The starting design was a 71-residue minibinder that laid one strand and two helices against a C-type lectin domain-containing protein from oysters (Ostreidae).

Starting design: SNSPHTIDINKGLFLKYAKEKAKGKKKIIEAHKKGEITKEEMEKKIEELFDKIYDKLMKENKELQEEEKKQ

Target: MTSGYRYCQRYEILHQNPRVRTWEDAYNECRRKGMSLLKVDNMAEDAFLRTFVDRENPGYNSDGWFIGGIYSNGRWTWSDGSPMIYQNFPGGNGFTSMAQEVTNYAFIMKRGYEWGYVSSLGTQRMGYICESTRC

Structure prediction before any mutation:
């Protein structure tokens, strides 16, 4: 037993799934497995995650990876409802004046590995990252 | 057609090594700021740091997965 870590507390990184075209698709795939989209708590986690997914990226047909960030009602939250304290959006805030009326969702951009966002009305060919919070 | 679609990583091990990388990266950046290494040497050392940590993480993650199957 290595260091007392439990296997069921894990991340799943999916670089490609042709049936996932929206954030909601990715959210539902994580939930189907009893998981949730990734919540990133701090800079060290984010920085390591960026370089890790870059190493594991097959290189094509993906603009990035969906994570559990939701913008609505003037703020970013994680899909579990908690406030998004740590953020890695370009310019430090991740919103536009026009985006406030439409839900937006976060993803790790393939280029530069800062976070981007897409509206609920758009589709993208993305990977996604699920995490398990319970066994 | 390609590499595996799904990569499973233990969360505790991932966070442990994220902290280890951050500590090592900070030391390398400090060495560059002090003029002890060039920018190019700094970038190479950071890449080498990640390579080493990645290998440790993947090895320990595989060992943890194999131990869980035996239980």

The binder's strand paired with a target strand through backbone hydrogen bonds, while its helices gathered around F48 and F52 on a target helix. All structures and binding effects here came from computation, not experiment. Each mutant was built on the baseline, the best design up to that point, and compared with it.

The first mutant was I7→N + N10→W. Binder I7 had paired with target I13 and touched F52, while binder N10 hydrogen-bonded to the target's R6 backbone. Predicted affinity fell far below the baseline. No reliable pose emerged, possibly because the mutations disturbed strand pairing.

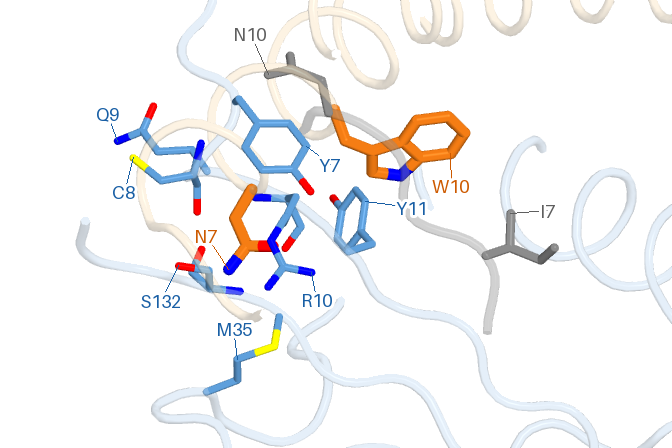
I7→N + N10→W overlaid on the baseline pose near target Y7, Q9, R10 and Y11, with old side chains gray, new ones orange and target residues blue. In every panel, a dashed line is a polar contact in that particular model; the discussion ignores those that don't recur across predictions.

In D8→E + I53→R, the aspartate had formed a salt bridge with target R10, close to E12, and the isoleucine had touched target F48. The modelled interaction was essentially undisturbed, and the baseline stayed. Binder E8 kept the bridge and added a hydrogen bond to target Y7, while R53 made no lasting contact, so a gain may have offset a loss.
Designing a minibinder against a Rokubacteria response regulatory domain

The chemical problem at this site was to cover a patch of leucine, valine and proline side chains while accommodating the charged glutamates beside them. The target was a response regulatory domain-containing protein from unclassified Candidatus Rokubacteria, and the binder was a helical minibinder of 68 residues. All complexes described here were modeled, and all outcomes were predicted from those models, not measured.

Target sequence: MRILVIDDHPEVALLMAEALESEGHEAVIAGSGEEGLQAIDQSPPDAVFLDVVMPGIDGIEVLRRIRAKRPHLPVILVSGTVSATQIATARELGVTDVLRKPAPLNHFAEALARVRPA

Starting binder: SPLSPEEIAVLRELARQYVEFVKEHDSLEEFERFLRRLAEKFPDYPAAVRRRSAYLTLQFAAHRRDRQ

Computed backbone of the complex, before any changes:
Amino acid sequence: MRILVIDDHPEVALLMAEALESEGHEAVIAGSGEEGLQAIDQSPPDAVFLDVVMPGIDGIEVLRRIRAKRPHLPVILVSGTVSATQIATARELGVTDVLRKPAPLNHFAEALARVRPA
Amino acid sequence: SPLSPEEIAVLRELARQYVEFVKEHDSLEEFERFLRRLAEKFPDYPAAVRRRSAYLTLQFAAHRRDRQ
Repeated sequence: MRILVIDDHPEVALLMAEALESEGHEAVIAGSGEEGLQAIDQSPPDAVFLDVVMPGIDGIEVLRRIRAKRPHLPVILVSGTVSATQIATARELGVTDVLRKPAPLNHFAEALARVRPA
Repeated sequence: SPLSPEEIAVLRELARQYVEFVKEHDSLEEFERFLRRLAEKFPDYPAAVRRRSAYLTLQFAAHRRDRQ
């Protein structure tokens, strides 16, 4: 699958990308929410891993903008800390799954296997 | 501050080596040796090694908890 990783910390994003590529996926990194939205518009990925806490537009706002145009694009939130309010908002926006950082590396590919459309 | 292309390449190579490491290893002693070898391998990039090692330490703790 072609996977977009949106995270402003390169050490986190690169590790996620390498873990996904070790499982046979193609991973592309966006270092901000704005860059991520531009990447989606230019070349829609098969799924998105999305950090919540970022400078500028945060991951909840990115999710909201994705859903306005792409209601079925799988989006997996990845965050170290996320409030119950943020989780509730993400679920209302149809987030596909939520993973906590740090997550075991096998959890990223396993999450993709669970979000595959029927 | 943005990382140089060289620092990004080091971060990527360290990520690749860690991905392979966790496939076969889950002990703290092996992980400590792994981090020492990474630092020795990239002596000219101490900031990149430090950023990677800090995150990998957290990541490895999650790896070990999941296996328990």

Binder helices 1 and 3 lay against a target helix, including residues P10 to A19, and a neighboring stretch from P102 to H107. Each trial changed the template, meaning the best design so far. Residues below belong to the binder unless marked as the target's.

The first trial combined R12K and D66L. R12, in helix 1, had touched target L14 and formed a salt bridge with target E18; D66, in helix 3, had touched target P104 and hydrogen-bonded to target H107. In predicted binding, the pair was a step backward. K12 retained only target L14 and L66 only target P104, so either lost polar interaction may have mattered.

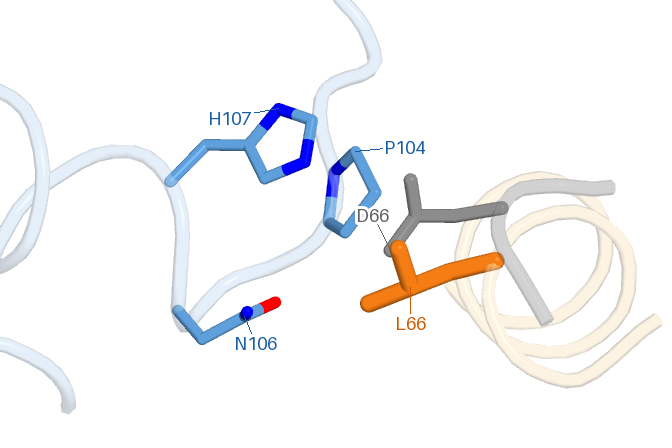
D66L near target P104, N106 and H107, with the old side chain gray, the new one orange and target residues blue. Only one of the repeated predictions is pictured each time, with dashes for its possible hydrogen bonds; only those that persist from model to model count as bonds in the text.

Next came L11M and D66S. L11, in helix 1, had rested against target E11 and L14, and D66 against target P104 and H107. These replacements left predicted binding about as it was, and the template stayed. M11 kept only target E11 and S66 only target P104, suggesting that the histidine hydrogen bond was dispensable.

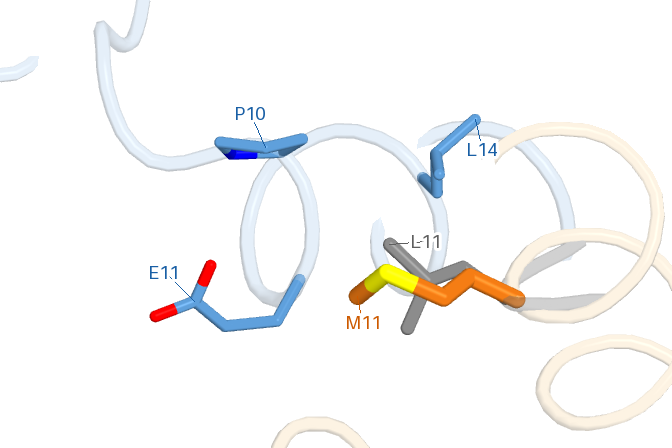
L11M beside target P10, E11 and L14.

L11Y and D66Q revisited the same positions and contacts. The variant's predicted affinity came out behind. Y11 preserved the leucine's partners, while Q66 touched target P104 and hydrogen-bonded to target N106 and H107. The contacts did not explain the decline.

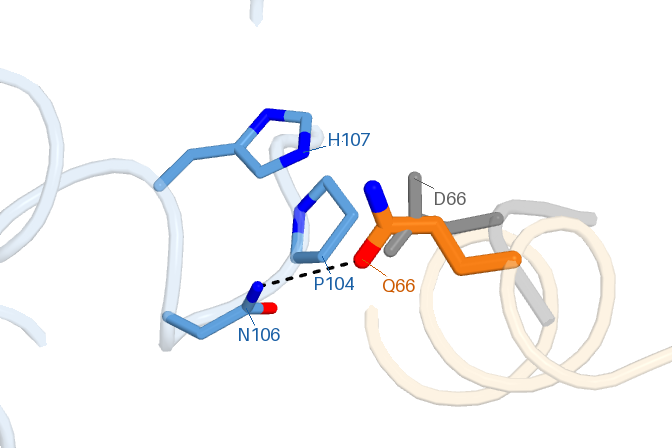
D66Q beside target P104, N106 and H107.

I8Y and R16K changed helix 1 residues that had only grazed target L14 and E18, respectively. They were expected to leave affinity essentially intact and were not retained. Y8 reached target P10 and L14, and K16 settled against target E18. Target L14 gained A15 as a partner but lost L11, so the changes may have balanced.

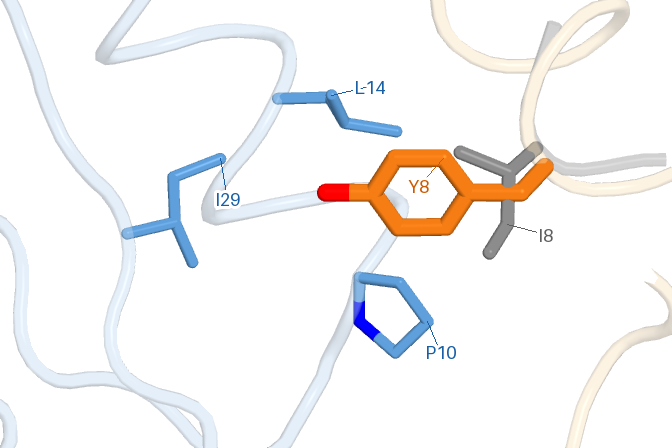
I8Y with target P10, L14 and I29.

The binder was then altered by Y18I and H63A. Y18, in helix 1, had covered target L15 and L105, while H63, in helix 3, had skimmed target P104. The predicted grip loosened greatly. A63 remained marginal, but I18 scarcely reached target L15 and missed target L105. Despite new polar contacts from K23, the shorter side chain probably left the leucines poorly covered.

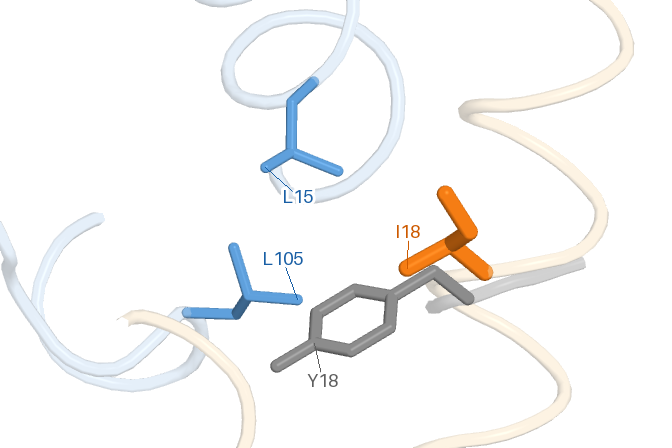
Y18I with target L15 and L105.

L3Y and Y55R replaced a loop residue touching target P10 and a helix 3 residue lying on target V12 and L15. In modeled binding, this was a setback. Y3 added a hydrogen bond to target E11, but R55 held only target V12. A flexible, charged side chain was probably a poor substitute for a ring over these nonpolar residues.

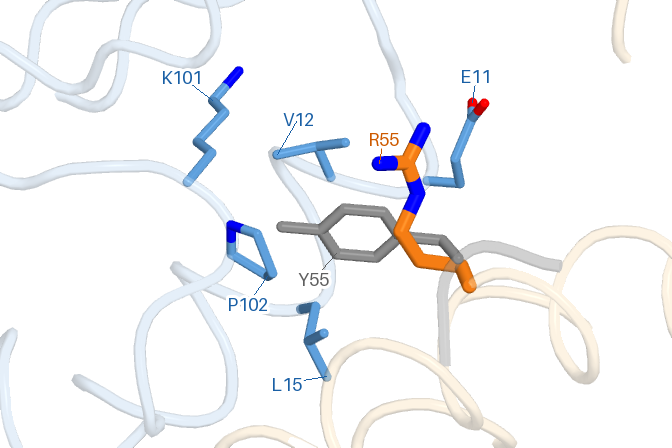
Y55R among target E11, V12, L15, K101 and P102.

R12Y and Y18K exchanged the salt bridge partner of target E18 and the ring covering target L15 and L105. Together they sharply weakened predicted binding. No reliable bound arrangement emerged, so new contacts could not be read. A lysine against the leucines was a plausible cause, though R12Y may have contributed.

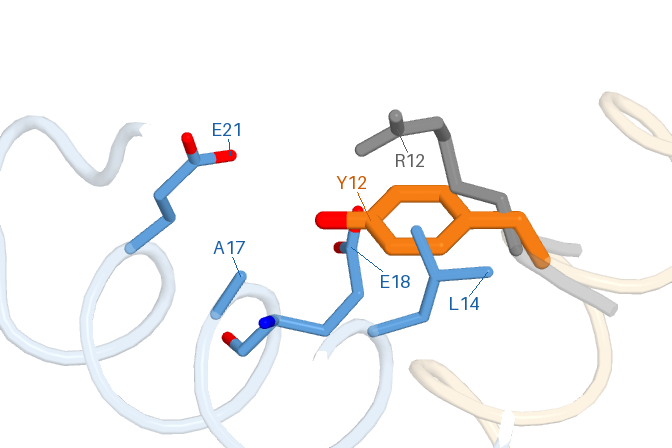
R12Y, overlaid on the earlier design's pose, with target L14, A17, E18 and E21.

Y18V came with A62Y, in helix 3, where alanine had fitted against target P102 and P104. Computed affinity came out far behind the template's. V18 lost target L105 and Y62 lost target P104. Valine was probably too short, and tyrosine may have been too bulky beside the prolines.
+-------+
Exercise description
Nothing but the lines above, starting at the line that contains "D66Q beside target P104, N106 and H107." and ending at the line that contains "I8Y with target P10, L14 and I29.", should be given again, exactly and without the pictures.

Your solution
D66Q beside target P104, N106 and H107.

I8Y and R16K changed helix 1 residues that had only grazed target L14 and E18, respectively. They were expected to leave affinity essentially intact and were not retained. Y8 reached target P10 and L14, and K16 settled against target E18. Target L14 gained A15 as a partner but lost L11, so the changes may have balanced.

I8Y with target P10, L14 and I29.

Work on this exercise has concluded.